Warning: This Post is in exercise in self-pity.

I’ve been a really strange mood lately.  I want to be alone.  I don’t want anyone talking to me because I’m afraid I may bite their head off.  I don’t want anyone asking me any questions about what I’m doing…what I’ve been doing…what I’m supposed to be doing.
Yet, when I am alone I’m still not particularly happy.
I am full of thoughts of self-doubt –constantly questioning my parenting decisions.
I am feeling bad about what my kids are facing.
Feeling guilty that the latest medicines that we are trying with Blue -are not working the way that I hoped they would.

I am so happy with my blog and my facebook community.  I love the work that I am doing in helping others feel less alone.  But then I start looking at our financial situation and all of the things we can’t do because I don’t bring in an income, then I start with the guilt.  We are stuck in the small breaking-down, falling apart house, because we don’t have a second income.  I am driving the 10 year-old car with all of the funny noises, because I haven’t done anything to change that.  I am writing and doing what I love, but I can’t brush away the thoughts of feelings of, you need to get something published.
You need to be making an income.
What the hell happened to you?
You used to be so independent! 

I start thinking about my friendships.  I am blessed to have a lifetime of friends all across the miles, from West Virginia, to California.  My best friend lives a few hours away in Houston.  I love her.  She is my sanctuary. Literally, she provides respite for me every couple of months.  She is the one person that can say anything to, without fear of judgement and she can do the same.  We can talk and text message every day with our most hideous, most ridiculous thoughts and feelings and then laugh and make jokes about them. Then days can go by with no contact, but I never doubt our friendship.

I have extremely close friends in California where I grew up.  I have friends that I have known since I was in middle school, high school friends, friends from my early 20′s and so on.  I am proud of these friendships…how no matter how much time goes by without contact, when we do talk or see each other, it’s as if we just got together yesterday.  There is no animosity about the different directions our lives have taken and how little time we have to get together or call each other.  I love, value and treasure these friendships.

Most of my girlfriends from L.A. have at some point taken time out of their lives to come here and we have great visits together.  Or when I go there, we must see each other and our time together is just…like home, warm and familiar.

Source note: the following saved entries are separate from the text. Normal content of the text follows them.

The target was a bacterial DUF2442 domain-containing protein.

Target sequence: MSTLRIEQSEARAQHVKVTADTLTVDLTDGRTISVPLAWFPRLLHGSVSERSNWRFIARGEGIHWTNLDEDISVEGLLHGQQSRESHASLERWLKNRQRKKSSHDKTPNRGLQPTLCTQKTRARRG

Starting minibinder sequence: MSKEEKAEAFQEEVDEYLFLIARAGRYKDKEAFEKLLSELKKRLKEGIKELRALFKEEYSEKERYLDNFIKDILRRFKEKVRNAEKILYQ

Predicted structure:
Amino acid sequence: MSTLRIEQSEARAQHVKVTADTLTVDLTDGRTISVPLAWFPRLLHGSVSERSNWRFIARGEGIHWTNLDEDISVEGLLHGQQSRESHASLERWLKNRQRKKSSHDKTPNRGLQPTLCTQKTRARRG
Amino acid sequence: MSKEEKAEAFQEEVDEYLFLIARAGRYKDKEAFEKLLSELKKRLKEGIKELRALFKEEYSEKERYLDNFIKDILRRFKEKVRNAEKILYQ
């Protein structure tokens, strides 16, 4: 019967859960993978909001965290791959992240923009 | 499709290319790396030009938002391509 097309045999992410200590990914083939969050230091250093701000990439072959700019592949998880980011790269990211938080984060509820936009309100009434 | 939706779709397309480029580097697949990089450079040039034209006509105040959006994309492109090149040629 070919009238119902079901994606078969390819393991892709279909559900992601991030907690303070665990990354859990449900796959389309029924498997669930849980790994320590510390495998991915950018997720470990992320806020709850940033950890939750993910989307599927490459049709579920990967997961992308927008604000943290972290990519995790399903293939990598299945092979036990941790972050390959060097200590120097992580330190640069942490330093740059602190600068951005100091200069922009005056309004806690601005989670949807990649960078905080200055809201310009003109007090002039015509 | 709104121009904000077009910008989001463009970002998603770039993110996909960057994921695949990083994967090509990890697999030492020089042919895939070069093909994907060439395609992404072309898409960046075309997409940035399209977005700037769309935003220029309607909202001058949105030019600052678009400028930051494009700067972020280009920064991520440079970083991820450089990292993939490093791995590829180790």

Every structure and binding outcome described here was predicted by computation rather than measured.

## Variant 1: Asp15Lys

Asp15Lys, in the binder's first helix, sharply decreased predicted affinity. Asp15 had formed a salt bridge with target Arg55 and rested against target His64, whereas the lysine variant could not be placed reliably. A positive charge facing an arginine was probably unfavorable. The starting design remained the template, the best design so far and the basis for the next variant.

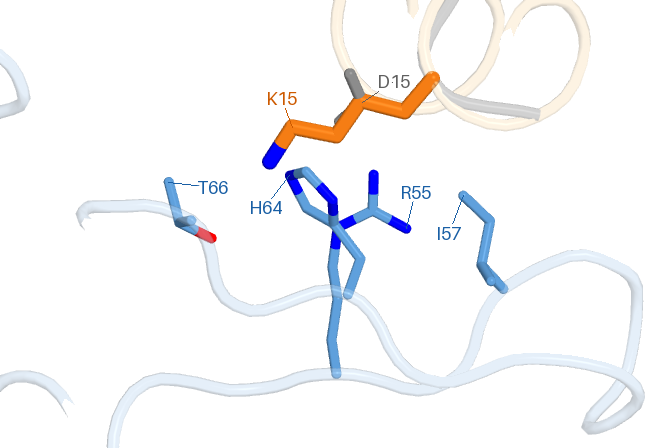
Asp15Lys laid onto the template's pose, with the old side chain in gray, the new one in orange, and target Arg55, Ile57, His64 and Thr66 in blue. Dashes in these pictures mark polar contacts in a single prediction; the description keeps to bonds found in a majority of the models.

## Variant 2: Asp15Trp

Then I have my virtual friends.  I have developed some great friendships through blogging and facebook.  People who think about me…send me special notes of love and support.  People who make me smile on an almost daily basis.  Women who get EXACTLY where I’m coming from because they too are parents of kids with special needs.  I can make quick contact with them when it is convenient for me from my laptop or phone.  In fact, this ability has made it so convenient that I seldom actually have conversations on the phone.  When I do talk on the phone, I am almost always interrupted by one of my kids, my mother, my husband or even by another phone call…like from the school.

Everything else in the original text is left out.